* **Directions**
Line count for the string "putative": state how many lines in the records below hold it, giving only the number.

::::::::

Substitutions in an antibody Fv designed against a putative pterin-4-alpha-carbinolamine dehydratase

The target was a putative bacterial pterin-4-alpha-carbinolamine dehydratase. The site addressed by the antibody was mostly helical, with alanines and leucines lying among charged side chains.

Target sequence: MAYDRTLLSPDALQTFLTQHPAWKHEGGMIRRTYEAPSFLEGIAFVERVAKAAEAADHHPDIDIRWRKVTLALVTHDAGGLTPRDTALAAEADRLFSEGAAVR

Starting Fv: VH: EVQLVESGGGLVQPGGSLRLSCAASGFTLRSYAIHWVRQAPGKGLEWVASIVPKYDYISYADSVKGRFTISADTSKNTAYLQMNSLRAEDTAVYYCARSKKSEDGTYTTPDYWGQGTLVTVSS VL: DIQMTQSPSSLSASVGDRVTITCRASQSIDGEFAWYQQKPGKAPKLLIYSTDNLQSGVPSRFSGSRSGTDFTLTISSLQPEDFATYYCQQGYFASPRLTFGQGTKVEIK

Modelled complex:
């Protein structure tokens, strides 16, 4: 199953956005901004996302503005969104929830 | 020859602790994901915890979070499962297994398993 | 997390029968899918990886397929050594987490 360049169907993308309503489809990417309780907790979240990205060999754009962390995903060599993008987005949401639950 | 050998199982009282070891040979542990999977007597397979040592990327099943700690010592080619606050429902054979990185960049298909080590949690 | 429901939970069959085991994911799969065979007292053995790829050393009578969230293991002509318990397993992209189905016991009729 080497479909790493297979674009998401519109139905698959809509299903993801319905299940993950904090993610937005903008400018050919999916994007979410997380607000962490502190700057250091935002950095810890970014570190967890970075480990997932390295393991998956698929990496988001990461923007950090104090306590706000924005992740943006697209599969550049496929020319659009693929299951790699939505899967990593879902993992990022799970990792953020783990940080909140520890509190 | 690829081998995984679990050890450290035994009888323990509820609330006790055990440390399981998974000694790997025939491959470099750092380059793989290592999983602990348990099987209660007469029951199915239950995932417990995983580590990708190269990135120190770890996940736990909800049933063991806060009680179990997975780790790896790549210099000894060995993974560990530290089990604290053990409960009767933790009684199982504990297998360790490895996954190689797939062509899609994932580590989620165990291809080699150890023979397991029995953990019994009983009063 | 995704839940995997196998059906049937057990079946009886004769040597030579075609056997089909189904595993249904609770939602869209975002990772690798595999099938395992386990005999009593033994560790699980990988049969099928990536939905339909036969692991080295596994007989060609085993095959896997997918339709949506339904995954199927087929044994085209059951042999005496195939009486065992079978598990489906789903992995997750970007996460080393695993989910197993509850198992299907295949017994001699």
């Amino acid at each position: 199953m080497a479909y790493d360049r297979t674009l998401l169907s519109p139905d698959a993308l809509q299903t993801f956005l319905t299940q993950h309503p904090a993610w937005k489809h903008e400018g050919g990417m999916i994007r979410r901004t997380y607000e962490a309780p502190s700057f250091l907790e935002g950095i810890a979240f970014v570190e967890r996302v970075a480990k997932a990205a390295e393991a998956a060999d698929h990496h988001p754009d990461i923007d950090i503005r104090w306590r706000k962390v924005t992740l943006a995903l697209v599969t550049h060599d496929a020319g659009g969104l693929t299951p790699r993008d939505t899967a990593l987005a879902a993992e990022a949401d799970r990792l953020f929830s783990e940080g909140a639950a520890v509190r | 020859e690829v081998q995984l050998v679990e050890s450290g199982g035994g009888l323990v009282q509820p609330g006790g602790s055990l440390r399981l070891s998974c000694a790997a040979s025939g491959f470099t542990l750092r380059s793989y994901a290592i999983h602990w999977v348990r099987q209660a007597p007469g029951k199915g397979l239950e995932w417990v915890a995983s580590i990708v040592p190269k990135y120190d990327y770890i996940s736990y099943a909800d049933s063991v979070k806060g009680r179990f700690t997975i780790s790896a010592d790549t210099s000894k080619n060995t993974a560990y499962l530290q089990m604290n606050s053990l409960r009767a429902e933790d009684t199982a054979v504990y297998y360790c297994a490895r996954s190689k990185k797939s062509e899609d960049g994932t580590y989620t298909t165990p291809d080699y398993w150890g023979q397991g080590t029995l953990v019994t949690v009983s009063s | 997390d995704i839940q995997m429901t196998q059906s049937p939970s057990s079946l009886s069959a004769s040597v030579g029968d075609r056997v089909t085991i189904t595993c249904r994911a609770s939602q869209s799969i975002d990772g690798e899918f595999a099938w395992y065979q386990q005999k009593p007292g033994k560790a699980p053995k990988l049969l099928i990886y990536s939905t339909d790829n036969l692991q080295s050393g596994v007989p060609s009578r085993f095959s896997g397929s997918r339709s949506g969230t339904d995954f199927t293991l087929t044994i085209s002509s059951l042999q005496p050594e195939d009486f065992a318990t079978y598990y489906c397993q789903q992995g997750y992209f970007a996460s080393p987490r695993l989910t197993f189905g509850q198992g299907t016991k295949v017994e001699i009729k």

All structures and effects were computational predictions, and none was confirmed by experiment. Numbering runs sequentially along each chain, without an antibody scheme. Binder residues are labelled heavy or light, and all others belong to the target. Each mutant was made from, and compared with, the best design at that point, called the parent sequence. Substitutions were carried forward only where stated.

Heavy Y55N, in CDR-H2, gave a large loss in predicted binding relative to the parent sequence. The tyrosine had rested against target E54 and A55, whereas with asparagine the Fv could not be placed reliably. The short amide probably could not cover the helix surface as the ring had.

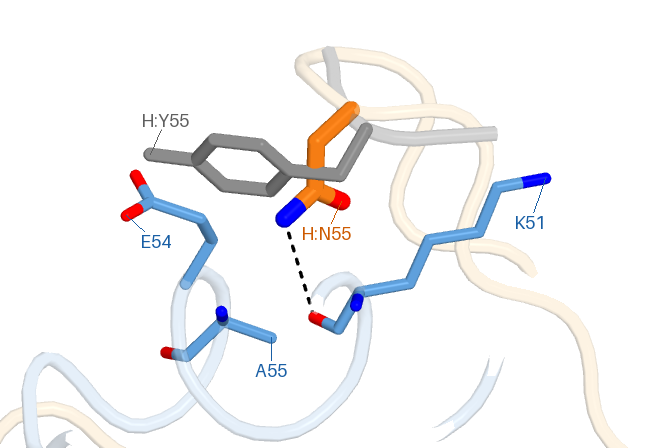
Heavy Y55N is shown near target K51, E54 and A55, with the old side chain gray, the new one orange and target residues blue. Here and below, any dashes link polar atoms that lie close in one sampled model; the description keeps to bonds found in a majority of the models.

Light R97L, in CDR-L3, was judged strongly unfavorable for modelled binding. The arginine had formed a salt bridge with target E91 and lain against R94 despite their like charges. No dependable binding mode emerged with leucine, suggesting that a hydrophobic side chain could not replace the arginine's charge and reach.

::::::::

* **Solution for this exercise**
2